**WHAT YOU SHOULD DO**
Copy the listing exactly, please, and keep every picture out of it.

**RECORDS TO PROCESS**
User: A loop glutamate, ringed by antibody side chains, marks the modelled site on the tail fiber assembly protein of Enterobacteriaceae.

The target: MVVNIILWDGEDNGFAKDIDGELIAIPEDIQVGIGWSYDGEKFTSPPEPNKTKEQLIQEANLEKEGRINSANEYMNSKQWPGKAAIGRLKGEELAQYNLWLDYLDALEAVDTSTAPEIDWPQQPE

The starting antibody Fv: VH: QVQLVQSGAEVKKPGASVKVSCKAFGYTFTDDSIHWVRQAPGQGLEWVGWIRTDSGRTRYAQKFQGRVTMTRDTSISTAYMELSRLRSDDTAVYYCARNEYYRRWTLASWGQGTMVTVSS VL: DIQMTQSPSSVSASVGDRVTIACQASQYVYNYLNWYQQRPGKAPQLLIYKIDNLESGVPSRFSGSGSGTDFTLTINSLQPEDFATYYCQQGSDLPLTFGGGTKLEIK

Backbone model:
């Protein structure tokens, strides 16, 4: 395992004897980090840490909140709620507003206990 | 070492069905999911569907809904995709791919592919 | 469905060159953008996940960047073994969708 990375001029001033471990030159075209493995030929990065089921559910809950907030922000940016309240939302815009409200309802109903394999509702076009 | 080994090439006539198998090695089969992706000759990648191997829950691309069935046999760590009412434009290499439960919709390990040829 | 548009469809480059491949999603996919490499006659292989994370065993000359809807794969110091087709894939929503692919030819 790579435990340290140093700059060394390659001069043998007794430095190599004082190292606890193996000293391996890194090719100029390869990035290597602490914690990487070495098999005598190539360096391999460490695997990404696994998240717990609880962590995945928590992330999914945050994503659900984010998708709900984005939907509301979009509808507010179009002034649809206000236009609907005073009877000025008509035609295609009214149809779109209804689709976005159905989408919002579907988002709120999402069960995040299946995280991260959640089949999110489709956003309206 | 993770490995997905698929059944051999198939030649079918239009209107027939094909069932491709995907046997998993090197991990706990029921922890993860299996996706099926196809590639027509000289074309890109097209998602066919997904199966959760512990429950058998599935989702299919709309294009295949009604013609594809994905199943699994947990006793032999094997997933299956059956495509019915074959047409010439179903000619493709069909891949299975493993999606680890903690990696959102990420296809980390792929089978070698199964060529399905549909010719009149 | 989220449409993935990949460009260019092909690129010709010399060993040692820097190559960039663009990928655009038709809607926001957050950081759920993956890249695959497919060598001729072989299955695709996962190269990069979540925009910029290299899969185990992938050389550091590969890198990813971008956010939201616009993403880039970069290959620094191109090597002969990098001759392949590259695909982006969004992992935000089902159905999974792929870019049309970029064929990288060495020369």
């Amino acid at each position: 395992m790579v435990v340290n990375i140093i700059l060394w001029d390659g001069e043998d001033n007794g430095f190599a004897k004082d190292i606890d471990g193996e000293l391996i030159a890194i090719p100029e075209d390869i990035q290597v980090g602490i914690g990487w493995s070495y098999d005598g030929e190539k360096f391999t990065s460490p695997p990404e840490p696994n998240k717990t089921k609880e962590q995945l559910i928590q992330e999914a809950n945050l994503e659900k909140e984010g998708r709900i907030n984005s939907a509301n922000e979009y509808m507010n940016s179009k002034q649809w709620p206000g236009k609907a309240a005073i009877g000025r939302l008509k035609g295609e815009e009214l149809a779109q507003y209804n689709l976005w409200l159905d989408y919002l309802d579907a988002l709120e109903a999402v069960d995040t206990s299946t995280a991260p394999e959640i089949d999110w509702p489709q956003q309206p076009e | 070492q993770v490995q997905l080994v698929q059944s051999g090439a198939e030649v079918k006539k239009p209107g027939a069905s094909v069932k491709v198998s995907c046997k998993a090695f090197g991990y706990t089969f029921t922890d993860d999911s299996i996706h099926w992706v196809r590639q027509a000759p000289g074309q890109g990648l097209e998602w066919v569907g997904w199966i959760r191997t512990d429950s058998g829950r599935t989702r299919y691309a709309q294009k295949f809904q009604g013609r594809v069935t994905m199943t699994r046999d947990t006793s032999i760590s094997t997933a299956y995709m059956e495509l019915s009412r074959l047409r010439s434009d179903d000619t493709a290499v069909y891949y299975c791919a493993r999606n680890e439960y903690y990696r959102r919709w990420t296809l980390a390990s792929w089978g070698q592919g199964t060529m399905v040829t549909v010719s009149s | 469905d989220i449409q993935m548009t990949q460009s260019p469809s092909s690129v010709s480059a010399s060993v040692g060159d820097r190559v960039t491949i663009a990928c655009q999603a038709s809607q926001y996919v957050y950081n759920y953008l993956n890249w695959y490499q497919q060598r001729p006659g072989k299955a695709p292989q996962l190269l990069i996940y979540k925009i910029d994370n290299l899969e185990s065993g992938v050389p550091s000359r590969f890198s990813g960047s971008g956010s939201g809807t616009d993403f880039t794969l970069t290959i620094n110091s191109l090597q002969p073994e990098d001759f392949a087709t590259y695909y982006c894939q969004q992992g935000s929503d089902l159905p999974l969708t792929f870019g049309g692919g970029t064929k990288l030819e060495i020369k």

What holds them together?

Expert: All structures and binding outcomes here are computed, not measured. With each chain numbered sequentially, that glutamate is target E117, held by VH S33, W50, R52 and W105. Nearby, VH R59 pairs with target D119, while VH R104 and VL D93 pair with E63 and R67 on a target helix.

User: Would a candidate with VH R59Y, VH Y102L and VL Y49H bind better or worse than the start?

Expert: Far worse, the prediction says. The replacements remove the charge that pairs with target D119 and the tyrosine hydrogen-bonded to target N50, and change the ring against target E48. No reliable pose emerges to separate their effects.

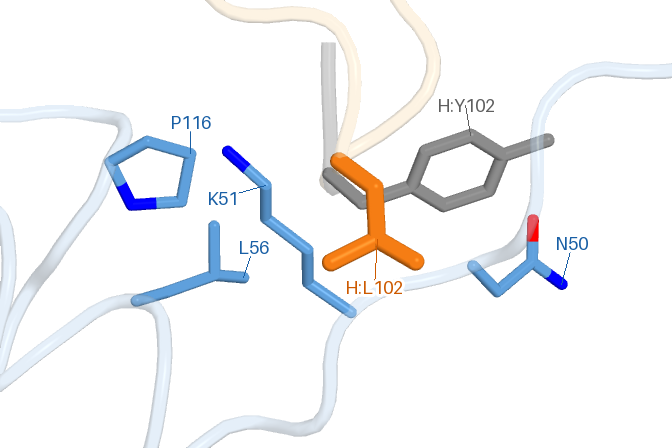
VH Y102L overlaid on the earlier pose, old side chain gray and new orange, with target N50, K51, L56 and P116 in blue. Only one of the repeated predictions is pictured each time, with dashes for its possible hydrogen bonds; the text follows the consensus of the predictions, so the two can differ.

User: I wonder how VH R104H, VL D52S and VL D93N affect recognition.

**RESPONSE TO THIS EXERCISE**
User: A loop glutamate, ringed by antibody side chains, marks the modelled site on the tail fiber assembly protein of Enterobacteriaceae.

The target: MVVNIILWDGEDNGFAKDIDGELIAIPEDIQVGIGWSYDGEKFTSPPEPNKTKEQLIQEANLEKEGRINSANEYMNSKQWPGKAAIGRLKGEELAQYNLWLDYLDALEAVDTSTAPEIDWPQQPE

The starting antibody Fv: VH: QVQLVQSGAEVKKPGASVKVSCKAFGYTFTDDSIHWVRQAPGQGLEWVGWIRTDSGRTRYAQKFQGRVTMTRDTSISTAYMELSRLRSDDTAVYYCARNEYYRRWTLASWGQGTMVTVSS VL: DIQMTQSPSSVSASVGDRVTIACQASQYVYNYLNWYQQRPGKAPQLLIYKIDNLESGVPSRFSGSGSGTDFTLTINSLQPEDFATYYCQQGSDLPLTFGGGTKLEIK

Backbone model:
């Protein structure tokens, strides 16, 4: 395992004897980090840490909140709620507003206990 | 070492069905999911569907809904995709791919592919 | 469905060159953008996940960047073994969708 990375001029001033471990030159075209493995030929990065089921559910809950907030922000940016309240939302815009409200309802109903394999509702076009 | 080994090439006539198998090695089969992706000759990648191997829950691309069935046999760590009412434009290499439960919709390990040829 | 548009469809480059491949999603996919490499006659292989994370065993000359809807794969110091087709894939929503692919030819 790579435990340290140093700059060394390659001069043998007794430095190599004082190292606890193996000293391996890194090719100029390869990035290597602490914690990487070495098999005598190539360096391999460490695997990404696994998240717990609880962590995945928590992330999914945050994503659900984010998708709900984005939907509301979009509808507010179009002034649809206000236009609907005073009877000025008509035609295609009214149809779109209804689709976005159905989408919002579907988002709120999402069960995040299946995280991260959640089949999110489709956003309206 | 993770490995997905698929059944051999198939030649079918239009209107027939094909069932491709995907046997998993090197991990706990029921922890993860299996996706099926196809590639027509000289074309890109097209998602066919997904199966959760512990429950058998599935989702299919709309294009295949009604013609594809994905199943699994947990006793032999094997997933299956059956495509019915074959047409010439179903000619493709069909891949299975493993999606680890903690990696959102990420296809980390792929089978070698199964060529399905549909010719009149 | 989220449409993935990949460009260019092909690129010709010399060993040692820097190559960039663009990928655009038709809607926001957050950081759920993956890249695959497919060598001729072989299955695709996962190269990069979540925009910029290299899969185990992938050389550091590969890198990813971008956010939201616009993403880039970069290959620094191109090597002969990098001759392949590259695909982006969004992992935000089902159905999974792929870019049309970029064929990288060495020369």
């Amino acid at each position: 395992m790579v435990v340290n990375i140093i700059l060394w001029d390659g001069e043998d001033n007794g430095f190599a004897k004082d190292i606890d471990g193996e000293l391996i030159a890194i090719p100029e075209d390869i990035q290597v980090g602490i914690g990487w493995s070495y098999d005598g030929e190539k360096f391999t990065s460490p695997p990404e840490p696994n998240k717990t089921k609880e962590q995945l559910i928590q992330e999914a809950n945050l994503e659900k909140e984010g998708r709900i907030n984005s939907a509301n922000e979009y509808m507010n940016s179009k002034q649809w709620p206000g236009k609907a309240a005073i009877g000025r939302l008509k035609g295609e815009e009214l149809a779109q507003y209804n689709l976005w409200l159905d989408y919002l309802d579907a988002l709120e109903a999402v069960d995040t206990s299946t995280a991260p394999e959640i089949d999110w509702p489709q956003q309206p076009e | 070492q993770v490995q997905l080994v698929q059944s051999g090439a198939e030649v079918k006539k239009p209107g027939a069905s094909v069932k491709v198998s995907c046997k998993a090695f090197g991990y706990t089969f029921t922890d993860d999911s299996i996706h099926w992706v196809r590639q027509a000759p000289g074309q890109g990648l097209e998602w066919v569907g997904w199966i959760r191997t512990d429950s058998g829950r599935t989702r299919y691309a709309q294009k295949f809904q009604g013609r594809v069935t994905m199943t699994r046999d947990t006793s032999i760590s094997t997933a299956y995709m059956e495509l019915s009412r074959l047409r010439s434009d179903d000619t493709a290499v069909y891949y299975c791919a493993r999606n680890e439960y903690y990696r959102r919709w990420t296809l980390a390990s792929w089978g070698q592919g199964t060529m399905v040829t549909v010719s009149s | 469905d989220i449409q993935m548009t990949q460009s260019p469809s092909s690129v010709s480059a010399s060993v040692g060159d820097r190559v960039t491949i663009a990928c655009q999603a038709s809607q926001y996919v957050y950081n759920y953008l993956n890249w695959y490499q497919q060598r001729p006659g072989k299955a695709p292989q996962l190269l990069i996940y979540k925009i910029d994370n290299l899969e185990s065993g992938v050389p550091s000359r590969f890198s990813g960047s971008g956010s939201g809807t616009d993403f880039t794969l970069t290959i620094n110091s191109l090597q002969p073994e990098d001759f392949a087709t590259y695909y982006c894939q969004q992992g935000s929503d089902l159905p999974l969708t792929f870019g049309g692919g970029t064929k990288l030819e060495i020369k």

What holds them together?

Expert: All structures and binding outcomes here are computed, not measured. With each chain numbered sequentially, that glutamate is target E117, held by VH S33, W50, R52 and W105. Nearby, VH R59 pairs with target D119, while VH R104 and VL D93 pair with E63 and R67 on a target helix.

User: Would a candidate with VH R59Y, VH Y102L and VL Y49H bind better or worse than the start?

Expert: Far worse, the prediction says. The replacements remove the charge that pairs with target D119 and the tyrosine hydrogen-bonded to target N50, and change the ring against target E48. No reliable pose emerges to separate their effects.

VH Y102L overlaid on the earlier pose, old side chain gray and new orange, with target N50, K51, L56 and P116 in blue. Only one of the repeated predictions is pictured each time, with dashes for its possible hydrogen bonds; the text follows the consensus of the predictions, so the two can differ.

User: I wonder how VH R104H, VL D52S and VL D93N affect recognition.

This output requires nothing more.